> What to work on
Filter the entries for the word "starting". Copy each line in which it occurs.

Items listed in a dataset:
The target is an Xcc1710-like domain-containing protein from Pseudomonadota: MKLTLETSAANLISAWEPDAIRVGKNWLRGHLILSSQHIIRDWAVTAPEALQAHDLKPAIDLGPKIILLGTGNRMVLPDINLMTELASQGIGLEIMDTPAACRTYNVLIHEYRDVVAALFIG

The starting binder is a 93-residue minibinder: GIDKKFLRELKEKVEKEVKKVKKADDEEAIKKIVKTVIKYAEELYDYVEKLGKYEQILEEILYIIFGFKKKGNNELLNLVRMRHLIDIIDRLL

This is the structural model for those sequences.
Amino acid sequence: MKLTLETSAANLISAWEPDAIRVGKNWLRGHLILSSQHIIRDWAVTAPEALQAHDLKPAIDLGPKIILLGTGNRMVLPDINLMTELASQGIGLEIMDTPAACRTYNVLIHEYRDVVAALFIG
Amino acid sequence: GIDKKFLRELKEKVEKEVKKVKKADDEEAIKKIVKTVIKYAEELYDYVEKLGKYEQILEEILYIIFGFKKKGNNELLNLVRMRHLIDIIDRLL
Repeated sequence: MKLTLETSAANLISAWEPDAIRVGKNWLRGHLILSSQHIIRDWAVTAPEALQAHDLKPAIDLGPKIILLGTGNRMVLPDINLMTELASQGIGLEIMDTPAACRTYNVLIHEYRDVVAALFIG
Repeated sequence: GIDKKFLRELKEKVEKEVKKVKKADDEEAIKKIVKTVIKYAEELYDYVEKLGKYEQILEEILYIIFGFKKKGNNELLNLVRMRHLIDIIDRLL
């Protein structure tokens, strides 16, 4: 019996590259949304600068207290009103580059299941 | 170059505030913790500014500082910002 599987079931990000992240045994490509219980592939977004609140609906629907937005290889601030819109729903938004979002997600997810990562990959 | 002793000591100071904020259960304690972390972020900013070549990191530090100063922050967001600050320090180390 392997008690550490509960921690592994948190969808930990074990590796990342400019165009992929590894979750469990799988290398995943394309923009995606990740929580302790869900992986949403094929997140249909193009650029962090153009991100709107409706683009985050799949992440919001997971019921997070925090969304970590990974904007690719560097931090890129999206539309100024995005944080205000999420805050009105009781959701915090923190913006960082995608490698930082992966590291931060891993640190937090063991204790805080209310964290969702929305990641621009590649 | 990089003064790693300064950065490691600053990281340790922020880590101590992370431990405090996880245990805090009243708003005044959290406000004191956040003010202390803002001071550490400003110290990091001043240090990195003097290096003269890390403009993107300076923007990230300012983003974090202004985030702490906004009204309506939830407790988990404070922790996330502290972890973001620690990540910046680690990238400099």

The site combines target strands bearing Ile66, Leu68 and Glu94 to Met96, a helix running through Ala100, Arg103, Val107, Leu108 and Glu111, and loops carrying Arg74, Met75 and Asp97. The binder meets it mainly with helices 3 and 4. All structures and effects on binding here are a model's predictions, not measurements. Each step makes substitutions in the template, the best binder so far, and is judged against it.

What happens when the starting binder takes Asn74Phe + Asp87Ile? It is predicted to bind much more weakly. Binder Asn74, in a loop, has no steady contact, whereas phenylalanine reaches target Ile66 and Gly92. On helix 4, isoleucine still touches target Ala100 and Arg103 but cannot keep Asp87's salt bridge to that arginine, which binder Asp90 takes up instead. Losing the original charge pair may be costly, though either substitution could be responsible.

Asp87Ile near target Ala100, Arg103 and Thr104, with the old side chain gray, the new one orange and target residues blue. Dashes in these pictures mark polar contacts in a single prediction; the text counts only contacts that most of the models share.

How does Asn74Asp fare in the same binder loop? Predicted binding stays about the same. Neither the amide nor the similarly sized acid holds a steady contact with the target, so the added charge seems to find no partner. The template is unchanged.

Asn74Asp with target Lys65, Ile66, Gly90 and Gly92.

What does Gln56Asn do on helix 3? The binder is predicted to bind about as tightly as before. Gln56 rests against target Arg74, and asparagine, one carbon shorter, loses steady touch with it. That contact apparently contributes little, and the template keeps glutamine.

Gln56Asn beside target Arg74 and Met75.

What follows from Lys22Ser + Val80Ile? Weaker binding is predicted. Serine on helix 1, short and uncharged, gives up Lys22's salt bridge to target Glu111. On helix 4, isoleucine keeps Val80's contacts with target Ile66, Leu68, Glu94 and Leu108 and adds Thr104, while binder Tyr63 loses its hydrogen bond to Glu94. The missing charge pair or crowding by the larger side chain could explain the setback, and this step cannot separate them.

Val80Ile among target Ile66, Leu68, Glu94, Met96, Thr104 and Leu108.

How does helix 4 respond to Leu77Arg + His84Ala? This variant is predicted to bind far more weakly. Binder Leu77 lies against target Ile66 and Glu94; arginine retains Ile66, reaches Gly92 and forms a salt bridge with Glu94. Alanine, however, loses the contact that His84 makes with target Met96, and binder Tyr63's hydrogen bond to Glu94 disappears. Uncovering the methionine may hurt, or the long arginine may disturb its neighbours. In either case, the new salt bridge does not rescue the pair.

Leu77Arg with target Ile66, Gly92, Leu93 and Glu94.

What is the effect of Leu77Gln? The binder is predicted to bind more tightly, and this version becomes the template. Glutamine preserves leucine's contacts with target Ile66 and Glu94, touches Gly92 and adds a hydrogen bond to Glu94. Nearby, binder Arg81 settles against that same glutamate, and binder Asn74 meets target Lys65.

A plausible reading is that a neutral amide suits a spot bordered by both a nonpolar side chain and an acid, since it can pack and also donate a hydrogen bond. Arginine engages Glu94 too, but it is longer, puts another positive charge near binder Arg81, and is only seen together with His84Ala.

> Answer area
The starting binder is a 93-residue minibinder: GIDKKFLRELKEKVEKEVKKVKKADDEEAIKKIVKTVIKYAEELYDYVEKLGKYEQILEEILYIIFGFKKKGNNELLNLVRMRHLIDIIDRLL
What happens when the starting binder takes Asn74Phe + Asp87Ile? It is predicted to bind much more weakly. Binder Asn74, in a loop, has no steady contact, whereas phenylalanine reaches target Ile66 and Gly92. On helix 4, isoleucine still touches target Ala100 and Arg103 but cannot keep Asp87's salt bridge to that arginine, which binder Asp90 takes up instead. Losing the original charge pair may be costly, though either substitution could be responsible.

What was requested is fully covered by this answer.